**Your task**.
From the data that follows, set down exactly the lines from the one with "F25W+D29L among target" through the one with "Y4V with the", counting both. Pictures stay out.
BEGIN Material provided
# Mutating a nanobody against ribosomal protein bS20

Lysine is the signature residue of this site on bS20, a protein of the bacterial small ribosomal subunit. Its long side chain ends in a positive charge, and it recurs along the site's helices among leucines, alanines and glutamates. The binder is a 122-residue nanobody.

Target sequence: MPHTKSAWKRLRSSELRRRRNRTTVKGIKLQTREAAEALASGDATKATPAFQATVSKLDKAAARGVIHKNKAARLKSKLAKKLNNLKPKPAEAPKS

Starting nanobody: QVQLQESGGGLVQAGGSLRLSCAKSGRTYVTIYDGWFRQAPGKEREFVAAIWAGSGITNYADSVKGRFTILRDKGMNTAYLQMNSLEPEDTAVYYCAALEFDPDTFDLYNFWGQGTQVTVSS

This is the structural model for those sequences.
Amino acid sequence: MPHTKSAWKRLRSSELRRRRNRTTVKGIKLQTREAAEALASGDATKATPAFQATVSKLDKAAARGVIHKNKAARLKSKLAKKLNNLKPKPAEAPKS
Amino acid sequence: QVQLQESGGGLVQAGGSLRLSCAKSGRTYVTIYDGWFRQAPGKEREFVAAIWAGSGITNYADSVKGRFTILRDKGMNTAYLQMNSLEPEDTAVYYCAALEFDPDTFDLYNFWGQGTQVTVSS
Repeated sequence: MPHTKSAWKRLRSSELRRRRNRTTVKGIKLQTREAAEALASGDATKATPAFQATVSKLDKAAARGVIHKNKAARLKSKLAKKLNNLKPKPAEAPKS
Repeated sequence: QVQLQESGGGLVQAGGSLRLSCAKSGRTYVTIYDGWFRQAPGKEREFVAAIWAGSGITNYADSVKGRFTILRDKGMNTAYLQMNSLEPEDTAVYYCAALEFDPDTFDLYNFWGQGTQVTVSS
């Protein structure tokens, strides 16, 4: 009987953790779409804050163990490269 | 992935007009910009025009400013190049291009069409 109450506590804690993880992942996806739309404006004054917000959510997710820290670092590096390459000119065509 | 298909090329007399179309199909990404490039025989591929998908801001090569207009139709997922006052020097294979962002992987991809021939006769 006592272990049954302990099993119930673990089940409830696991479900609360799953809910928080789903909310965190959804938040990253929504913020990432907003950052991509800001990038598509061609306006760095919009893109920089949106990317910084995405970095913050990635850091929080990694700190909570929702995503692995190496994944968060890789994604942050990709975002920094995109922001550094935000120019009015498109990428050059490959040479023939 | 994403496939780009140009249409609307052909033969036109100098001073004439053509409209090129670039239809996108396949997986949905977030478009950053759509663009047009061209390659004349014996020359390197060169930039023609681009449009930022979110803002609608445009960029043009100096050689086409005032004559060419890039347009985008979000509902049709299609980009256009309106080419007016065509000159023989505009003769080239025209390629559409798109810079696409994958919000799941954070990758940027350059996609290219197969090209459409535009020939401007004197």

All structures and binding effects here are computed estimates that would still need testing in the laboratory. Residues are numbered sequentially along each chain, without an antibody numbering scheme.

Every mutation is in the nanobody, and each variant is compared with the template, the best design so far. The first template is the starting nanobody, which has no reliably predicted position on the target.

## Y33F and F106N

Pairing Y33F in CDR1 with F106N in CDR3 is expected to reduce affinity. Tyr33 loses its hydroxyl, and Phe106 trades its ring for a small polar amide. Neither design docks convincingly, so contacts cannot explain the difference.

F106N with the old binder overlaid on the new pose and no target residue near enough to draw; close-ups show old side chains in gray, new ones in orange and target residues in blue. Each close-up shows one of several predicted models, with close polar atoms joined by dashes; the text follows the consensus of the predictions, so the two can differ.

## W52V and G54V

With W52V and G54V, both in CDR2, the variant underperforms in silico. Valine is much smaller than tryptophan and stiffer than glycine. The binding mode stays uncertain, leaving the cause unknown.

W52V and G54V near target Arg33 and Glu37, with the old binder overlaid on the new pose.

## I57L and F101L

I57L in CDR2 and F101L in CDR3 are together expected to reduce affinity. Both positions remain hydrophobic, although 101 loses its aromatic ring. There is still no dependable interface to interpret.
END Material provided
BEGIN Material provided
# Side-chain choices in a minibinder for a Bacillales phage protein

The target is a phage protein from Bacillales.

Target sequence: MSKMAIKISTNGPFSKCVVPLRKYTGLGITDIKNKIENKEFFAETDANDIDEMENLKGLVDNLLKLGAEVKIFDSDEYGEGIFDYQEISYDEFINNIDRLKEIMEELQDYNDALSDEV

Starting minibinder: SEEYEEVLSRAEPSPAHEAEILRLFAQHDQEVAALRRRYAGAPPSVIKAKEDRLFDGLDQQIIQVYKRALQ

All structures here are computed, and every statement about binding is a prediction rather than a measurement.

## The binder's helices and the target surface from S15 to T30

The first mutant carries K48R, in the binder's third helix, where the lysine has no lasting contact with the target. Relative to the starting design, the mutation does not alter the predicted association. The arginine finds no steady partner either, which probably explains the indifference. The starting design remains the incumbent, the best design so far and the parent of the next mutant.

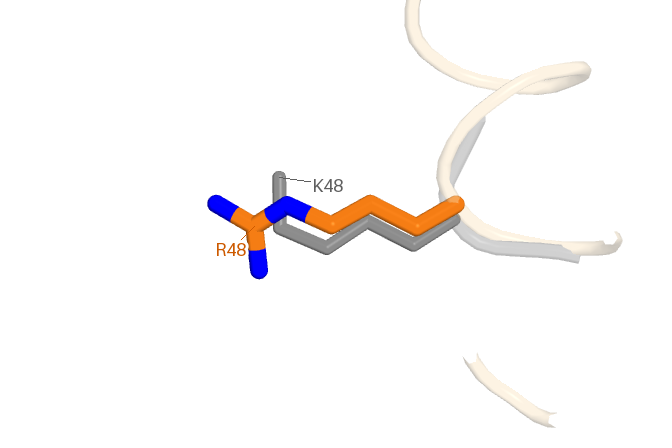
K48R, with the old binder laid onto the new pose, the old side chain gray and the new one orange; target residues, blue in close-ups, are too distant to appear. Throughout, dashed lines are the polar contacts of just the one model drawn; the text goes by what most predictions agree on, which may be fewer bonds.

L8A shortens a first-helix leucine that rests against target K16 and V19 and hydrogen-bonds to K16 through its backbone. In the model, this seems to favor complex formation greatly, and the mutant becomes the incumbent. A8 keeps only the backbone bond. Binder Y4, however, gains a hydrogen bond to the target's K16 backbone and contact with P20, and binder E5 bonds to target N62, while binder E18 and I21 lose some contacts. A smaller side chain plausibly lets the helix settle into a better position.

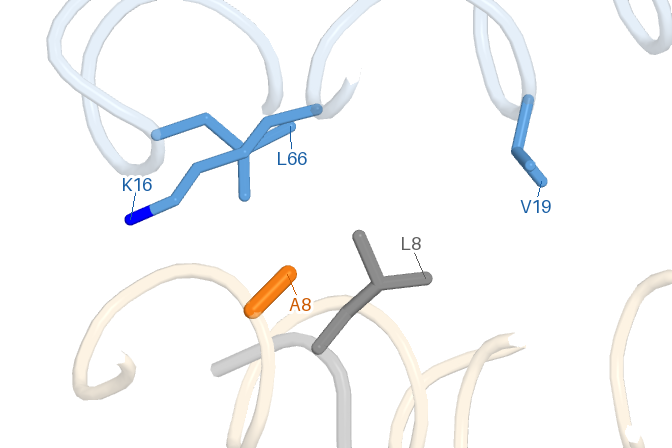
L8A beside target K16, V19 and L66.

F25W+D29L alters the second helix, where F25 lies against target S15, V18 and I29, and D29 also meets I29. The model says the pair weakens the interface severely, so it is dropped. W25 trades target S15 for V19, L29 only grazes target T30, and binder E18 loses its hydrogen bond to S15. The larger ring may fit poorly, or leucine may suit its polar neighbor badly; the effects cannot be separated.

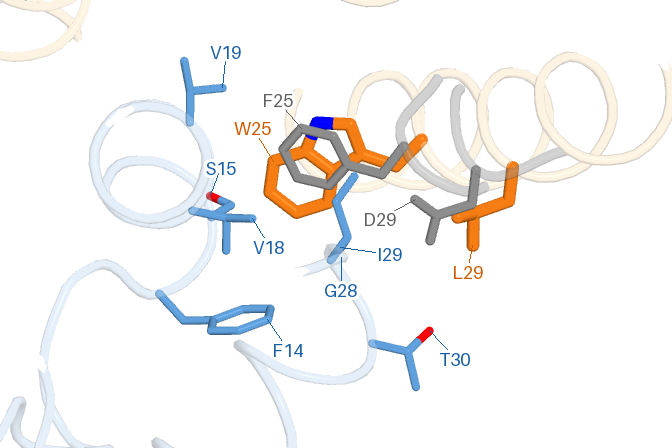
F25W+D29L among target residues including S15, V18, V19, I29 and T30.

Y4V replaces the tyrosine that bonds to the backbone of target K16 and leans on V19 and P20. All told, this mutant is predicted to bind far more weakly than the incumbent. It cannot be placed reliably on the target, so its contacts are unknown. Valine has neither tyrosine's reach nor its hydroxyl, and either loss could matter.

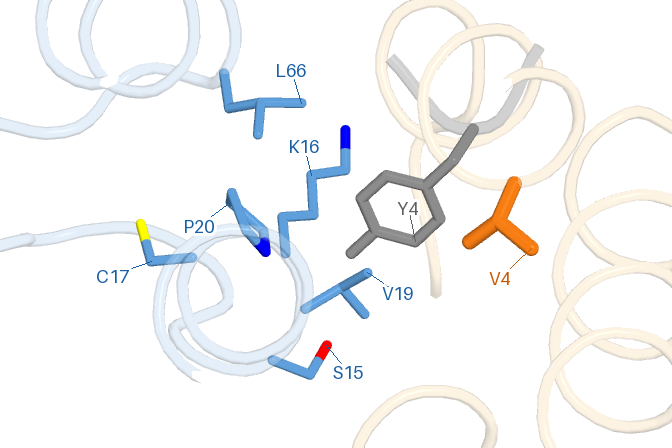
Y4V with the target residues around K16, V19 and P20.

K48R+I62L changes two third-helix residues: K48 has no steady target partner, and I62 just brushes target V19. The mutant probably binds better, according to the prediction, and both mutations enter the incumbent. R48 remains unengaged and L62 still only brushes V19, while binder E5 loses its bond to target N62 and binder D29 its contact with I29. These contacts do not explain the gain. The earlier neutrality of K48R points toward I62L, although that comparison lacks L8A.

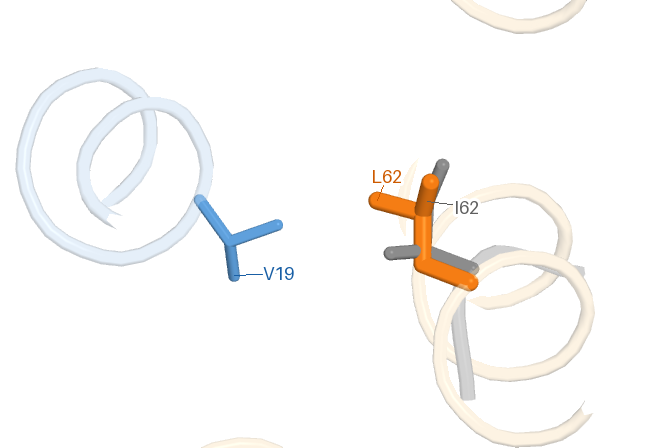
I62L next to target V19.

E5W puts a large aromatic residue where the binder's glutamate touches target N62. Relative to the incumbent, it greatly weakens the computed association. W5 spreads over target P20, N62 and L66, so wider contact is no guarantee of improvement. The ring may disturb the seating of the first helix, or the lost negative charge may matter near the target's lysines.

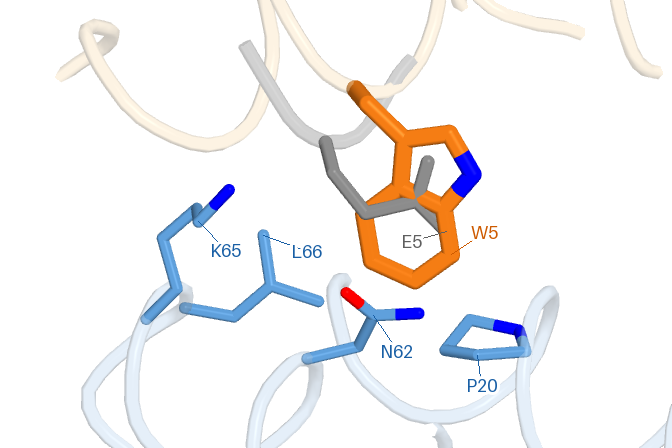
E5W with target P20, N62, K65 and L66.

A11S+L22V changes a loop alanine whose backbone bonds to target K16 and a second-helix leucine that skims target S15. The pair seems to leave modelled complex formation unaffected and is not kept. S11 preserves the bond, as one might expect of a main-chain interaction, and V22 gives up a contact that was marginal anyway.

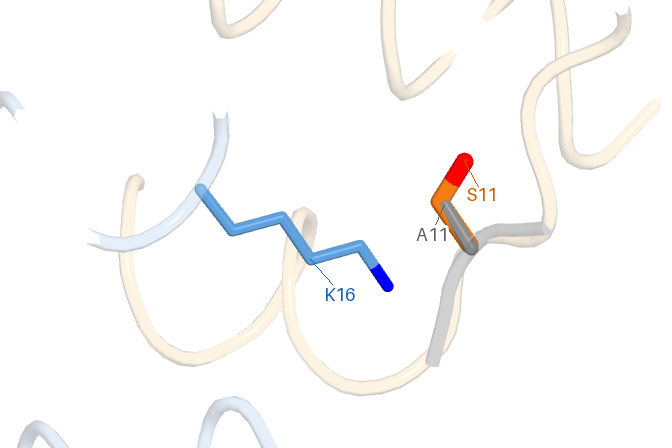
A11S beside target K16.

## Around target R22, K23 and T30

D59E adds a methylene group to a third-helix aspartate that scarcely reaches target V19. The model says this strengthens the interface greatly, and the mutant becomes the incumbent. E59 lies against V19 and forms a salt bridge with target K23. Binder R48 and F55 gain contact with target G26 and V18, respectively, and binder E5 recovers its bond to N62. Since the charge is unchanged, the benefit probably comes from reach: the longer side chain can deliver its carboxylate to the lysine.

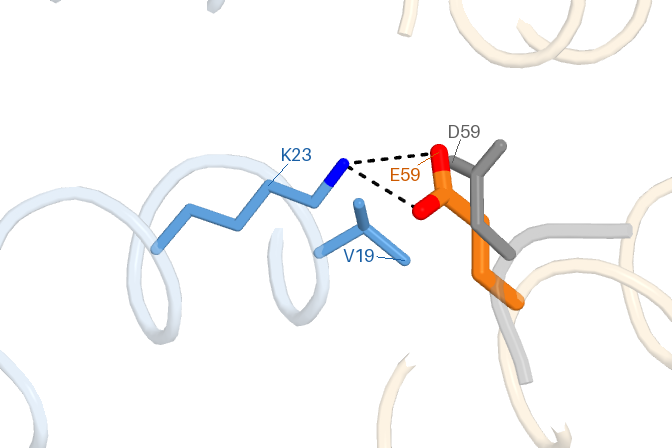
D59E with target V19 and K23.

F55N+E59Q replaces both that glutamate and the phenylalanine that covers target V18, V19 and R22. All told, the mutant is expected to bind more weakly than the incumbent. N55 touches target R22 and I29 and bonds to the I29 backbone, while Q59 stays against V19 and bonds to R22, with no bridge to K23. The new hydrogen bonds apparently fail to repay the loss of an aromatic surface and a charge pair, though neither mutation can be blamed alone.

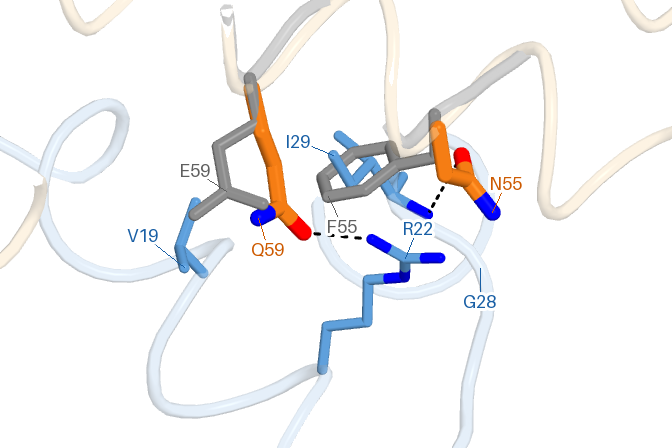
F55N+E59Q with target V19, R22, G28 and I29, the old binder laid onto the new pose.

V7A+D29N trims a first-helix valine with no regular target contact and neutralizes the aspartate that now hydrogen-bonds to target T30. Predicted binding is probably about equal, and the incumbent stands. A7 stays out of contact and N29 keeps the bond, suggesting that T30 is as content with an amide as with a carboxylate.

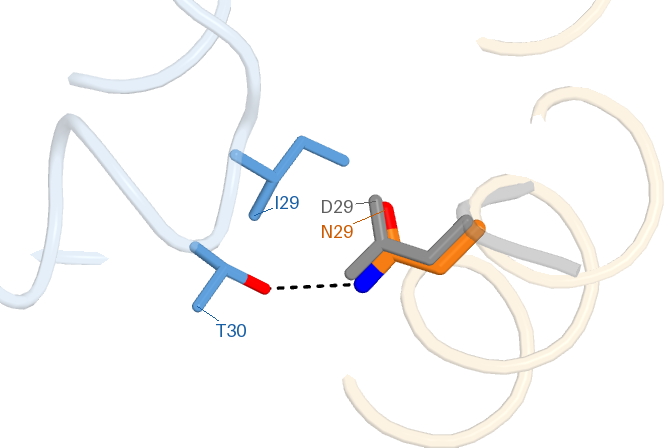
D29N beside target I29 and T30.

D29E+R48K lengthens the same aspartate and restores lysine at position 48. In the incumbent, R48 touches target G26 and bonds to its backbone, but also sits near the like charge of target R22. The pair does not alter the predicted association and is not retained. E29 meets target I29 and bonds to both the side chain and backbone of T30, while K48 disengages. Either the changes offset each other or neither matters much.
END Material provided
**Answer below**.
F25W+D29L among target residues including S15, V18, V19, I29 and T30.

Y4V replaces the tyrosine that bonds to the backbone of target K16 and leans on V19 and P20. All told, this mutant is predicted to bind far more weakly than the incumbent. It cannot be placed reliably on the target, so its contacts are unknown. Valine has neither tyrosine's reach nor its hydroxyl, and either loss could matter.

Y4V with the target residues around K16, V19 and P20.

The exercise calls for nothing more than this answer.